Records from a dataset
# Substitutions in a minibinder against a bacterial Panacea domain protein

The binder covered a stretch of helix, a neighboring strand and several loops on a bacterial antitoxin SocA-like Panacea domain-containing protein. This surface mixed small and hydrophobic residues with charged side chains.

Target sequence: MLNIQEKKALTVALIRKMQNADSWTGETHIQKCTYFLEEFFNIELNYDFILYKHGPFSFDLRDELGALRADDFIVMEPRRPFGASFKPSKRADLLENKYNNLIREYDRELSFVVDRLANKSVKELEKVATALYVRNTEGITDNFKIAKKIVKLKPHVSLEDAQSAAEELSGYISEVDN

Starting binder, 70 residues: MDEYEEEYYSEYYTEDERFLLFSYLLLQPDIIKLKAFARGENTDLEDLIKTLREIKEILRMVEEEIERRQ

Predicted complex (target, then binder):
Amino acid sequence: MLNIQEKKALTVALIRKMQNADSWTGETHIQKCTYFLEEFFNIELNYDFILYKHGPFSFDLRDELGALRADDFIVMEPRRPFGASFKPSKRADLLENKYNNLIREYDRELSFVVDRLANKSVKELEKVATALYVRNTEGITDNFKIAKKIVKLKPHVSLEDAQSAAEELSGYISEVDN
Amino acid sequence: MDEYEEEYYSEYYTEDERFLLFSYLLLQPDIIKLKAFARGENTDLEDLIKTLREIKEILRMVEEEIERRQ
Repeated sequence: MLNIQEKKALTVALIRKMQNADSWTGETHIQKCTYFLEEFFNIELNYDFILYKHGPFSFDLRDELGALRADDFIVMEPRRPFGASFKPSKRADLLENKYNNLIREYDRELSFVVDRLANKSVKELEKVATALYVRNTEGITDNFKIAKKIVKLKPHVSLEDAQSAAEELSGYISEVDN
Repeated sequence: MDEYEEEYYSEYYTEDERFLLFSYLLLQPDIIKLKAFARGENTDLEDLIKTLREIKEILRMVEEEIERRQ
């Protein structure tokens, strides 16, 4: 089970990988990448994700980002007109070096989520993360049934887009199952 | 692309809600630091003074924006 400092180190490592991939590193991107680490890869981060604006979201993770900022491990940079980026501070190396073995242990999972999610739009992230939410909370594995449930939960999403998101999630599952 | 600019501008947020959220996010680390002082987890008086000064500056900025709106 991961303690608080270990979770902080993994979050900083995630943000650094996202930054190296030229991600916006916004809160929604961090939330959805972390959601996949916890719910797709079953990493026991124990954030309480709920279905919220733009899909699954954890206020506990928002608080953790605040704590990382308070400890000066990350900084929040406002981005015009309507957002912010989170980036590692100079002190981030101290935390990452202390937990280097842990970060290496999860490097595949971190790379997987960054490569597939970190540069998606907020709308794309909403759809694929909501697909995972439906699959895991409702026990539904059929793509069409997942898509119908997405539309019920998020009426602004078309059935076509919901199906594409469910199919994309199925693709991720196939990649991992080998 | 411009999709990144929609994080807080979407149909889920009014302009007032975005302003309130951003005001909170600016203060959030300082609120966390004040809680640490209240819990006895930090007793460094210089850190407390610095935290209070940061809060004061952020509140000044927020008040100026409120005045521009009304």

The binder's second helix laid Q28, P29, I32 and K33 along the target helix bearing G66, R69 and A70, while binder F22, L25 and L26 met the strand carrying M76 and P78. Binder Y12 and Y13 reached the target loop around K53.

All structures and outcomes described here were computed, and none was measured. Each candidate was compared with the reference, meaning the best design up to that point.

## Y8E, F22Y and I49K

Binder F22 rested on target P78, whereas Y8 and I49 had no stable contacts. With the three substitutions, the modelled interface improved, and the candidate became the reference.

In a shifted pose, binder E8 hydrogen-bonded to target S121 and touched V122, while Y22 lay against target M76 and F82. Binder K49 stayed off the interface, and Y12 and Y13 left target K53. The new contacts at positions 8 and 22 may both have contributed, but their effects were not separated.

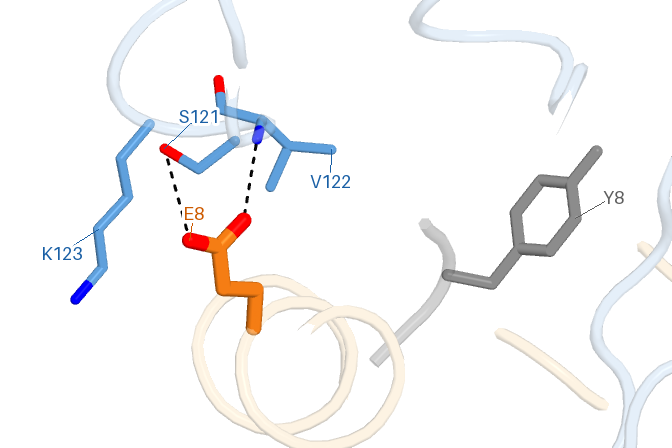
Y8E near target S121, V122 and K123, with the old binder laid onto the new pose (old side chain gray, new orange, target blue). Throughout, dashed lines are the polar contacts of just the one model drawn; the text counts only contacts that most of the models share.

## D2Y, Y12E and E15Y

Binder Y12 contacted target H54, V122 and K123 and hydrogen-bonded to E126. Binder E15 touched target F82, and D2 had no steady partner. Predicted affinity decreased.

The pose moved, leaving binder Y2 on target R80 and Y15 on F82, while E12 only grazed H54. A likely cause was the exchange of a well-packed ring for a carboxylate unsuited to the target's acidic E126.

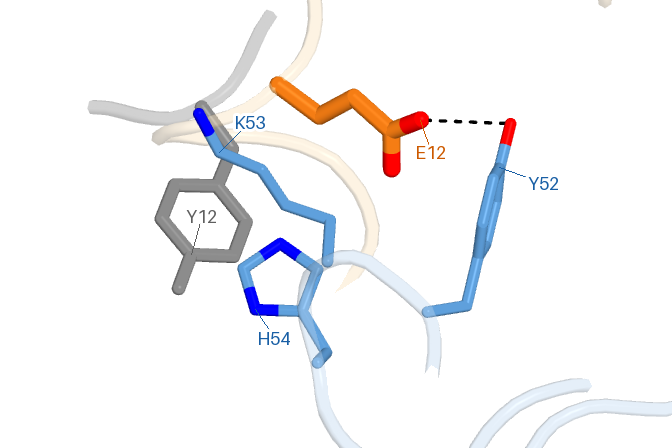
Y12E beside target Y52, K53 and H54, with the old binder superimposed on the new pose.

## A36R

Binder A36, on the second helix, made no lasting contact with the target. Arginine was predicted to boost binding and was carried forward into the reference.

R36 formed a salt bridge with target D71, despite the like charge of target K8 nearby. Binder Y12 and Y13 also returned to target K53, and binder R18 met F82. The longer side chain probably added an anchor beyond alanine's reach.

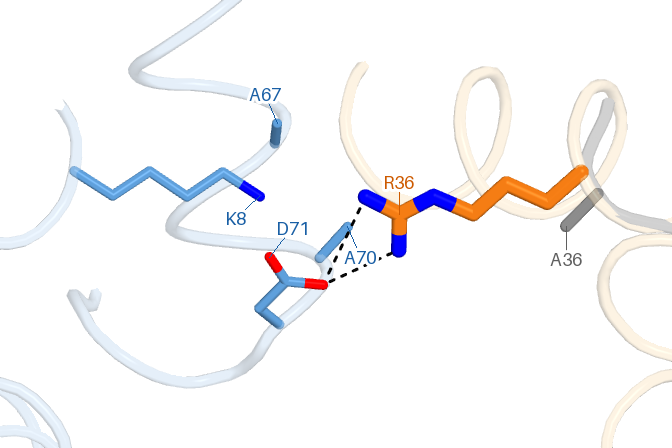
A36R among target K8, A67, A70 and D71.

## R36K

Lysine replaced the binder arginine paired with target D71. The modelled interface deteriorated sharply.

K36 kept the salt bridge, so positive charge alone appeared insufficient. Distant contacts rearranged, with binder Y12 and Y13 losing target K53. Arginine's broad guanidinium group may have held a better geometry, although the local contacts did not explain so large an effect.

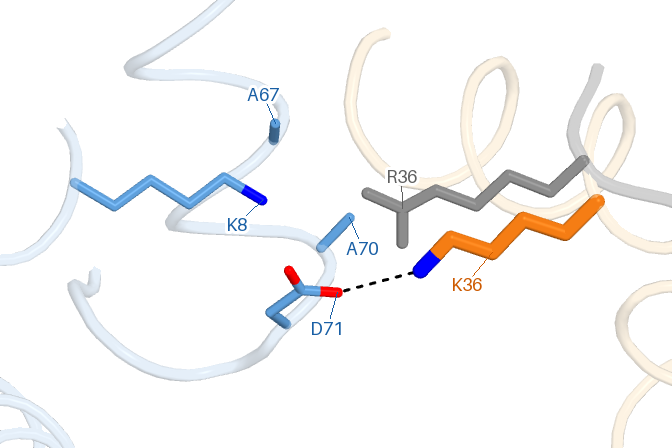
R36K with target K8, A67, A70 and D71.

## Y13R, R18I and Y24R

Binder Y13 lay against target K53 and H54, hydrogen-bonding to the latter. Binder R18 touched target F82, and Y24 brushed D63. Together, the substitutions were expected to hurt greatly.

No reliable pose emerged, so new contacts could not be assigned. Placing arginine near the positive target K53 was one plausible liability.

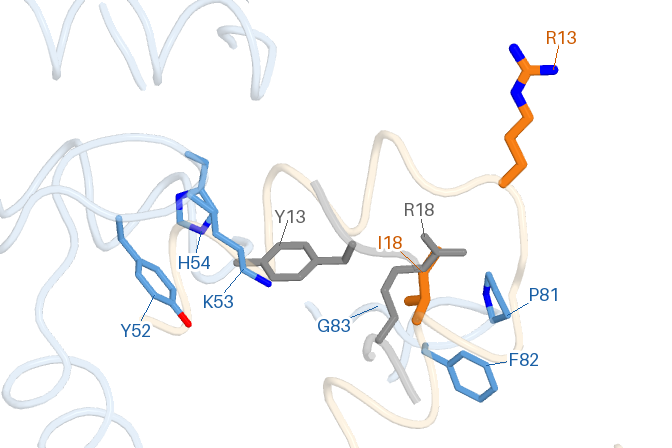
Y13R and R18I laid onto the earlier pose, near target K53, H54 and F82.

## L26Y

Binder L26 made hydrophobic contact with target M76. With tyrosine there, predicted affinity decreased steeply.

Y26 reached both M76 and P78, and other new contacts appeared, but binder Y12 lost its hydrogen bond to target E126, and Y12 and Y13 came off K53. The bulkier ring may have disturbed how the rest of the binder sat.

### Exercise instructions
Every line above between the one containing "## D2Y, Y12E and E15Y" and the one containing "R36 formed a", those two included, is to be printed exactly. No pictures go into the copy.

### Reply
## D2Y, Y12E and E15Y

Binder Y12 contacted target H54, V122 and K123 and hydrogen-bonded to E126. Binder E15 touched target F82, and D2 had no steady partner. Predicted affinity decreased.

The pose moved, leaving binder Y2 on target R80 and Y15 on F82, while E12 only grazed H54. A likely cause was the exchange of a well-packed ring for a carboxylate unsuited to the target's acidic E126.

Y12E beside target Y52, K53 and H54, with the old binder superimposed on the new pose.

## A36R

Binder A36, on the second helix, made no lasting contact with the target. Arginine was predicted to boost binding and was carried forward into the reference.

R36 formed a salt bridge with target D71, despite the like charge of target K8 nearby. Binder Y12 and Y13 also returned to target K53, and binder R18 met F82. The longer side chain probably added an anchor beyond alanine's reach.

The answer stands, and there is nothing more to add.